The approach to fundraising can vary significantly by region, with differences in investor expectations, market maturity and regulatory conditions all playing a role. Cultural attitudes toward risk also seem to influence how deals are structured and what investors look for. For startups planning international expansion, understanding these nuances can be just as important as securing the capital itself.
Based on your experience, what are the most significant differences between raising capital in the US versus Europe?
Jorian: There are a few key differences but, in the US, scale dominates the conversation. Venture capital is simply much larger in the US. There's a deeper bench of investors willing to take big swings, especially at the earlier stages. In general, US investors are more comfortable with risk, which translates into a greater willingness to back bold visions. That said, it doesn’t necessarily make fundraising easier. There’s also more competition for those dollars.
I would also say that another difference is speed and mindset. US fundraises often move faster and feel more like a sales process, while European rounds tend to progress at a slower, more deliberate pace.
Culturally, US investors tend to focus on a company’s US growth story—where you're headquartered, selling, and planning to scale—whereas European startups are thinking internationally from day one. And while top-tier European investors can be just as ambitious, the average US investor typically places a higher premium on a bigger growth story.

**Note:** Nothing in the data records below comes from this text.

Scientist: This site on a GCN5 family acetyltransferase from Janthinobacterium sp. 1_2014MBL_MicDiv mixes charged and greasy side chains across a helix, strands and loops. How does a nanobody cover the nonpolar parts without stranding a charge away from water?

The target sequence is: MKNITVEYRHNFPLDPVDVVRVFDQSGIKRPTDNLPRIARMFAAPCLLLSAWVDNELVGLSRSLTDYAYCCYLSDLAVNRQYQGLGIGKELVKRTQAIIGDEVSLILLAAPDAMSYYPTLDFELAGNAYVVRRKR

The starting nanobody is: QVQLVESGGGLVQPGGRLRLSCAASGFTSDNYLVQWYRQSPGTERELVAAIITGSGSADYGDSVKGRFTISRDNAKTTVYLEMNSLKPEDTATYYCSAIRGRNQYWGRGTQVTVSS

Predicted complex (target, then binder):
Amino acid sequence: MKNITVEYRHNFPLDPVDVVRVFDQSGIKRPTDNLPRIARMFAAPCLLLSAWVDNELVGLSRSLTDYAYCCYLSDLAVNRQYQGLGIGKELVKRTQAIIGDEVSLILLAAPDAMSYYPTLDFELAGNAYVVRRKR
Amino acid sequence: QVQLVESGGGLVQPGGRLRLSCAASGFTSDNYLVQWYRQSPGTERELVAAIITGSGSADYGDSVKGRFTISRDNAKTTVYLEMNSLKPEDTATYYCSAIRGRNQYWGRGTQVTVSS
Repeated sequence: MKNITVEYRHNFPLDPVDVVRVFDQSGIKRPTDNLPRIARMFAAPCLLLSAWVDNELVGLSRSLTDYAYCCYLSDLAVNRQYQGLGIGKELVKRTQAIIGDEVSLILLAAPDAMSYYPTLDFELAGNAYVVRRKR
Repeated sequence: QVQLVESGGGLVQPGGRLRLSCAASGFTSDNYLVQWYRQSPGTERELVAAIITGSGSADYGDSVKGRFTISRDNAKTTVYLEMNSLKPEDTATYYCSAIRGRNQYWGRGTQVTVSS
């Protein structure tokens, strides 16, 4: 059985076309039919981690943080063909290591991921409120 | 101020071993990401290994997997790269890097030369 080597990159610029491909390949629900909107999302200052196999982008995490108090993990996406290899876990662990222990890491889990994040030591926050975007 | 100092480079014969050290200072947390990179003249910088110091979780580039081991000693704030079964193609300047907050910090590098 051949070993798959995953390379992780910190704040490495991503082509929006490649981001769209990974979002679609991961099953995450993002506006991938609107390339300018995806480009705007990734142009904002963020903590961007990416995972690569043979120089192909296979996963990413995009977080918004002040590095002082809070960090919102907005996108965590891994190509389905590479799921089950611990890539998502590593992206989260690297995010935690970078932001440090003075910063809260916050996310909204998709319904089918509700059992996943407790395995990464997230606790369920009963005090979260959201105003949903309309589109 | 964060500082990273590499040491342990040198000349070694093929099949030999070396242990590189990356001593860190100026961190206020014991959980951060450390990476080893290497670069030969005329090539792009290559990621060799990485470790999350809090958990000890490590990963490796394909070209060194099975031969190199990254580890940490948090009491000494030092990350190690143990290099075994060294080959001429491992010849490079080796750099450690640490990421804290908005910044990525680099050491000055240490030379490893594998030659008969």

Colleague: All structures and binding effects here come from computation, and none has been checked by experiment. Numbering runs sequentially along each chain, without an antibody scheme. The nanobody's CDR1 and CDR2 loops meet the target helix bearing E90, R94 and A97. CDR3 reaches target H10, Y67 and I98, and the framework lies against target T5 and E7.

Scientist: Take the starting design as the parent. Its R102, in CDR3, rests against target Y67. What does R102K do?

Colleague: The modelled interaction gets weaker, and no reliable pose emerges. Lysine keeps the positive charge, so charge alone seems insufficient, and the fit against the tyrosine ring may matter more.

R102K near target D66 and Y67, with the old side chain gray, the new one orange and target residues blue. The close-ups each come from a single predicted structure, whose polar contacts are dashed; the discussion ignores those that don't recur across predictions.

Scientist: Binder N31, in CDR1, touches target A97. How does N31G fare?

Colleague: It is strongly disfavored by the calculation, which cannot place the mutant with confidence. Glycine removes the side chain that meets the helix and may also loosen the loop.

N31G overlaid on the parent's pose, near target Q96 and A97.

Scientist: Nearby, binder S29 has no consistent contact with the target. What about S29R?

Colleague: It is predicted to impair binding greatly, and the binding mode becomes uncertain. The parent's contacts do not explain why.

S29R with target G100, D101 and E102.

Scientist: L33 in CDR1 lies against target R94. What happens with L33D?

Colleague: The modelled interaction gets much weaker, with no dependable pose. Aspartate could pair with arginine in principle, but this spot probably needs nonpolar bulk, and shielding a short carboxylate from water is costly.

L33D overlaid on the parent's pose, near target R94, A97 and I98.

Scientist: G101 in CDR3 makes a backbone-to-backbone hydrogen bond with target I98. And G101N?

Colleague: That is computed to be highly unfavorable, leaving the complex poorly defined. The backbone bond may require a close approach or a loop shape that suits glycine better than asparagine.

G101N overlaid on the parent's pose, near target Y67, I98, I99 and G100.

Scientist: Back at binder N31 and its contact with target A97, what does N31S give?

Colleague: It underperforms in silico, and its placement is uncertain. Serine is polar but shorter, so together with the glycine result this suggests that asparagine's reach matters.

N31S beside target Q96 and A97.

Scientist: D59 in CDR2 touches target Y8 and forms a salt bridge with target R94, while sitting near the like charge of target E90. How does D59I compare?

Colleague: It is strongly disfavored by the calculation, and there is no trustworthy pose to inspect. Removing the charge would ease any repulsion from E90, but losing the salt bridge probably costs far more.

Sims: Certainly – our experience has often been that European HQ companies are thinking globally from the outset while US companies may scale in their backyard for years before considering global expansion. In the same vein, a key consideration for European startups raising in the US is whether establishing a legal presence there is necessary. While some investors prefer—or even require—a US entity before committing capital, others are more flexible. Beyond investor expectations, this decision can also affect regulatory compliance, tax obligations and long-term growth strategy.
From your experience, how does having a US entity impact a European startup’s ability to raise capital from US investors? Are there specific situations where it becomes a necessity?
Jorian: The need for a US entity has become less of a hard requirement than it was a few years ago. Many top US investors are now comfortable investing into UK entities, and increasingly into certain European entities, especially if those ecosystems have seen consistent VC activity.
That said, it’s not black and white. If US investors are unfamiliar with your country’s legal structure or see tax/regulatory friction, they may prefer a Delaware entity. But having a US entity doesn’t magically make you a “US startup” in their eyes. They’ll still ask: Where’s your team? Where are your customers? Do you have US traction or experience?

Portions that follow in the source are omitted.